Goniothalamus tamirensis

Scientific classification
- Kingdom: Plantae
- Clade: Tracheophytes
- Clade: Angiosperms
- Clade: Magnoliids
- Order: Magnoliales
- Family: Annonaceae
- Genus: Goniothalamus
- Species: G. tamirensis
- Binomial name: Goniothalamus tamirensis Pierre ex Finet & Gagnep.
- Synonyms: Goniothalamus marcanii Craib

= Goniothalamus tamirensis =

- Genus: Goniothalamus
- Species: tamirensis
- Authority: Pierre ex Finet & Gagnep.
- Synonyms: Goniothalamus marcanii Craib

Species of plant in the soursop family

Goniothalamus tamirensis is a species of plant in the family Annonaceae. It is native to Cambodia, Laos, Peninsular Malaysia, Thailand and Vietnam. The French botanists J.B. Louis Pierre and François Gagnepain, who first formally described the species, named it after the region in Cambodia it was collected from, which they record as "monts Tamir".

==Description==
It is a small tree reaching 3-4 m in height. Its young branches have dense red, velvety hairs. Older branches are black. Its densely hairy petioles are 7–8 millimeters long and have a channel. Its elliptical leaves are 12-17 by 3.7-4.7 cm with tips that taper to a point and bases that taper to their petioles. The upper surfaces of the leaves are hairless, the undersides have red wooly hairs. Its flowers are solitary or in pairs and are born on rudimentary, 5-millimeter-long peduncles that occur in axillary positions. Its 3 triangular sepals are fused at the base. The sepals are hairless inside and have rust-colored hairs on their outer surface. Its flowers have 6 petals in two rows of three. The fleshy, lance-shaped outer petals come to a gentle tapering point and are covered in red hairs except for a concave portion of the inner surface at the base. The rhomboidal inner petals come to a shallow point and are also covered in hairs except a patch on the top of the inner surface. Its flowers have numerous stamen with anthers that dehisce longitudinally. The connective tissue between the lobes of the anthers extends upward and outward to form a fleshy head. Its fruit have multiple hairless carpels with, wedge-shaped styles, 1–2 ovules each, and outwardly glandular tips that are recurved and have a ventral suture. Its oval, hairless fruit are up to 3 centimeters long.

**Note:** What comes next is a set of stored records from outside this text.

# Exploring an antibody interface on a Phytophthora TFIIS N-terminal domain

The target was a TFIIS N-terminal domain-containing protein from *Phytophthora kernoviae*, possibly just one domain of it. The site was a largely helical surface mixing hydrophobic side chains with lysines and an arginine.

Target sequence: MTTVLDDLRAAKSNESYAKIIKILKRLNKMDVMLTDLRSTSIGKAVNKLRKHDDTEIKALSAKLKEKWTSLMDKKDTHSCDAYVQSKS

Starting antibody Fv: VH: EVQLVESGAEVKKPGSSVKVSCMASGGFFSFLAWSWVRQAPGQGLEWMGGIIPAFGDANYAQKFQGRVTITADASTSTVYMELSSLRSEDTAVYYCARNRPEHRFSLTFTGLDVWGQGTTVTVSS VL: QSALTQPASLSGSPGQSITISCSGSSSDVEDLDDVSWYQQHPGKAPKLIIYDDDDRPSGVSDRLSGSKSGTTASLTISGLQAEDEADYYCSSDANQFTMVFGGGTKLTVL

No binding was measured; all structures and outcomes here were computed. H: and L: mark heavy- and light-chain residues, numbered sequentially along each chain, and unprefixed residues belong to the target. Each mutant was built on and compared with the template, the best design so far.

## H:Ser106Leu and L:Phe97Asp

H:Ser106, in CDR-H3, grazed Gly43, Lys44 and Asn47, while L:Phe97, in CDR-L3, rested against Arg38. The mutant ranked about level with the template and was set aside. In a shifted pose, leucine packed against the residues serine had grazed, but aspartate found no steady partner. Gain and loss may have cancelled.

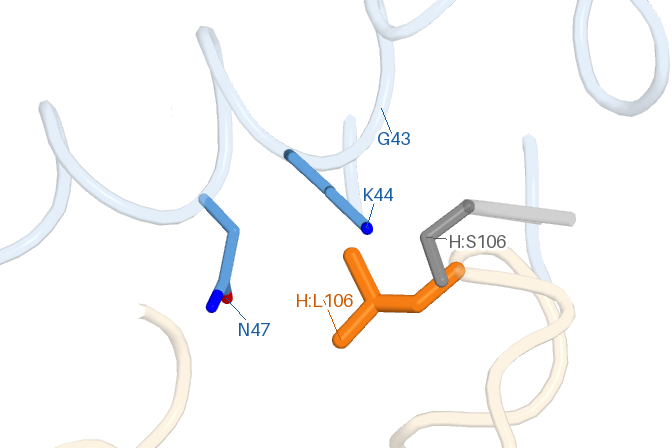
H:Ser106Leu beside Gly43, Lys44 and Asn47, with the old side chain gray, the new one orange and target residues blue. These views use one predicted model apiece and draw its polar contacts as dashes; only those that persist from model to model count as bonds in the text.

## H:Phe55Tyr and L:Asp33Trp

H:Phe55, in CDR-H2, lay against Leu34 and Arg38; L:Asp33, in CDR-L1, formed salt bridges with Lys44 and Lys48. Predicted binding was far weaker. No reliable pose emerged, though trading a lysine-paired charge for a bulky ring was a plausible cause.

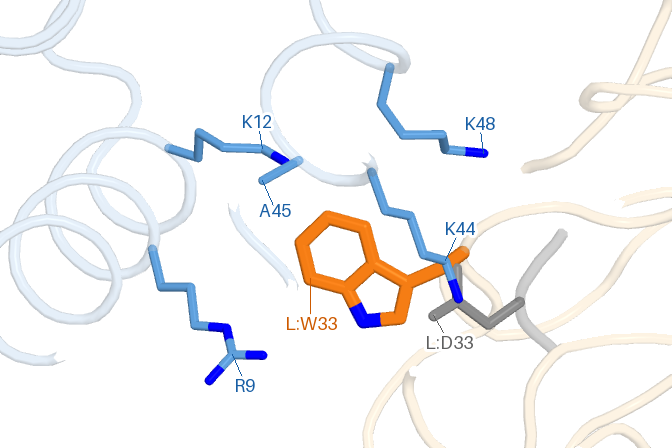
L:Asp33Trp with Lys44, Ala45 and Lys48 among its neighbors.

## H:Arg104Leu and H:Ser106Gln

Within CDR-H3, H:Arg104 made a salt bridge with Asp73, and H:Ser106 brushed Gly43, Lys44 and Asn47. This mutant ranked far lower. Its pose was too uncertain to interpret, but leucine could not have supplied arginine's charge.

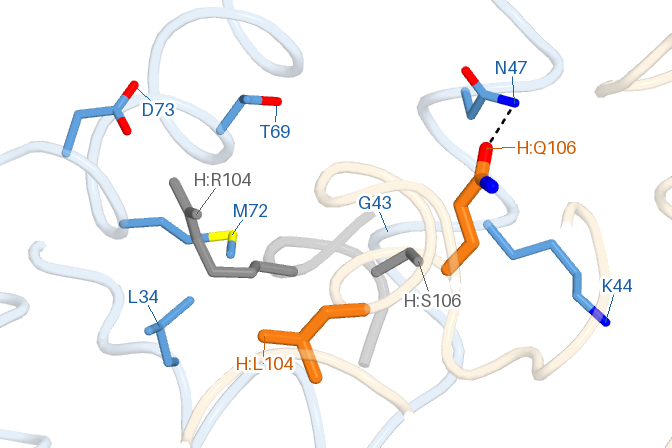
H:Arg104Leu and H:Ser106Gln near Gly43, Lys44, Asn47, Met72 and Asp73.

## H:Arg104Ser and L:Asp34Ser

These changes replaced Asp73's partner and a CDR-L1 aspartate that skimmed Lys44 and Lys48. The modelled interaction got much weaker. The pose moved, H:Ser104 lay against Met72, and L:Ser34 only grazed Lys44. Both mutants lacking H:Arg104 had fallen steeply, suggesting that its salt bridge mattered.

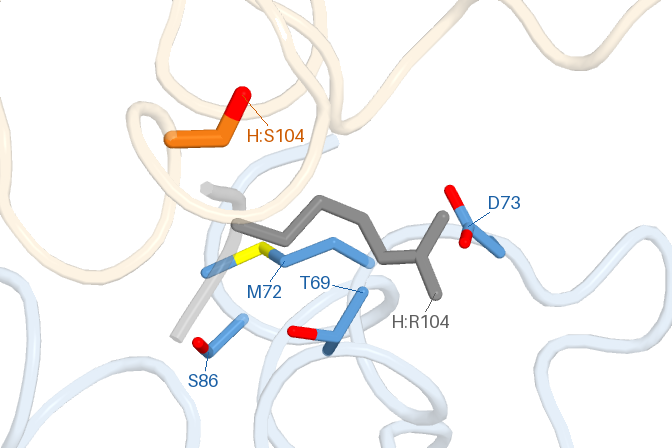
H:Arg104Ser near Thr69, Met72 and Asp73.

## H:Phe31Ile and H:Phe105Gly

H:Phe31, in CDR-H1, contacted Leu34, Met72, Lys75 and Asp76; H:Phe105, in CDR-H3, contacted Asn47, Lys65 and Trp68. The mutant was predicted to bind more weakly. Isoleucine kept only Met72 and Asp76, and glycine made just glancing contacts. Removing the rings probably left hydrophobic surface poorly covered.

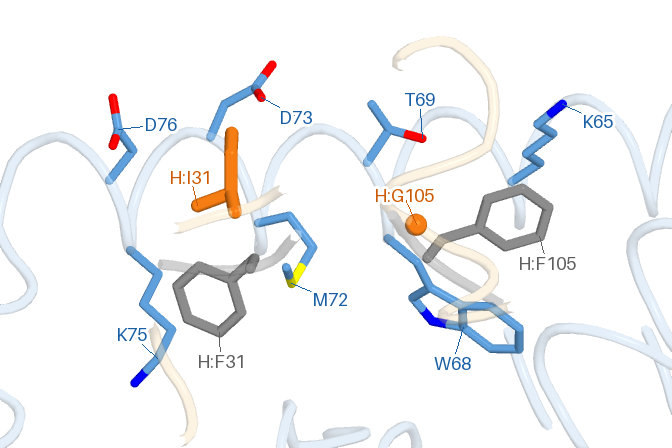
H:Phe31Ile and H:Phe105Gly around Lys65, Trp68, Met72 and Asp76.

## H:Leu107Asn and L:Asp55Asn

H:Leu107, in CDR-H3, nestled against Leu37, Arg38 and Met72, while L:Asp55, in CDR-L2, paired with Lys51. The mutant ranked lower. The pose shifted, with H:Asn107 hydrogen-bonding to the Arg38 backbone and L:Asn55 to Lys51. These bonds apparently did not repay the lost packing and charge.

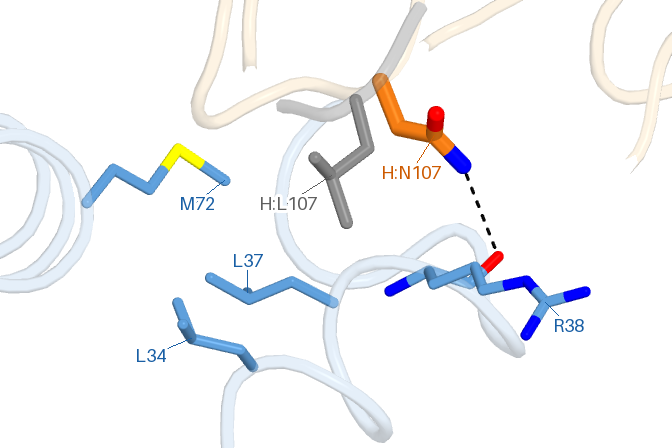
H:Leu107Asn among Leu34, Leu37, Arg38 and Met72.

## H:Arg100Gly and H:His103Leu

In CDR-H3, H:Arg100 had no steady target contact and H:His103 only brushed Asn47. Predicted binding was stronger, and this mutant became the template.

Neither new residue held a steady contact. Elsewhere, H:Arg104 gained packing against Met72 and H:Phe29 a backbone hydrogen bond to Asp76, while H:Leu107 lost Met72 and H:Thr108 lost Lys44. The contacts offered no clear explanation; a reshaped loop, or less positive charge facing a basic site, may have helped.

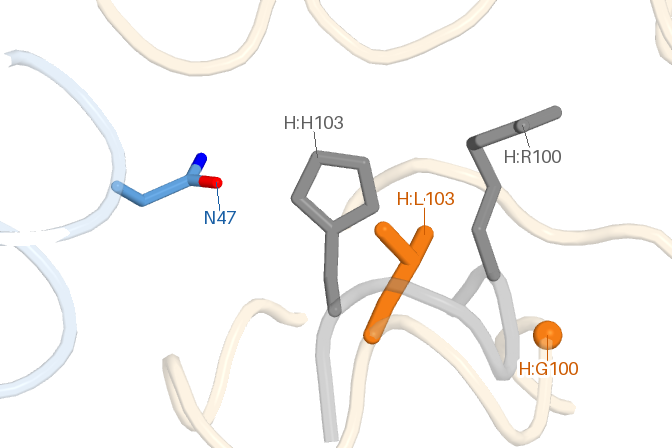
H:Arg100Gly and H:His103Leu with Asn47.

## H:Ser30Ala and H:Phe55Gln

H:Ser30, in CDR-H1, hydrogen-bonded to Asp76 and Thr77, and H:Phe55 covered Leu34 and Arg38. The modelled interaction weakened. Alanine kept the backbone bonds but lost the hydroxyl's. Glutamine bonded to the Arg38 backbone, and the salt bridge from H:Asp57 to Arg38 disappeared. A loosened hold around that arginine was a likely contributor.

===Reproductive biology===
The pollen of G. tamirensis is shed as permanent tetrads.

==Habitat and distribution==
It has been observed growing in dry evergreen forests at elevations of 10-500 m.

==Uses==
Bioactive molecules extracted from its leaves have been reported to have mitogenic activity in tests with cultured mouse osteoblasts.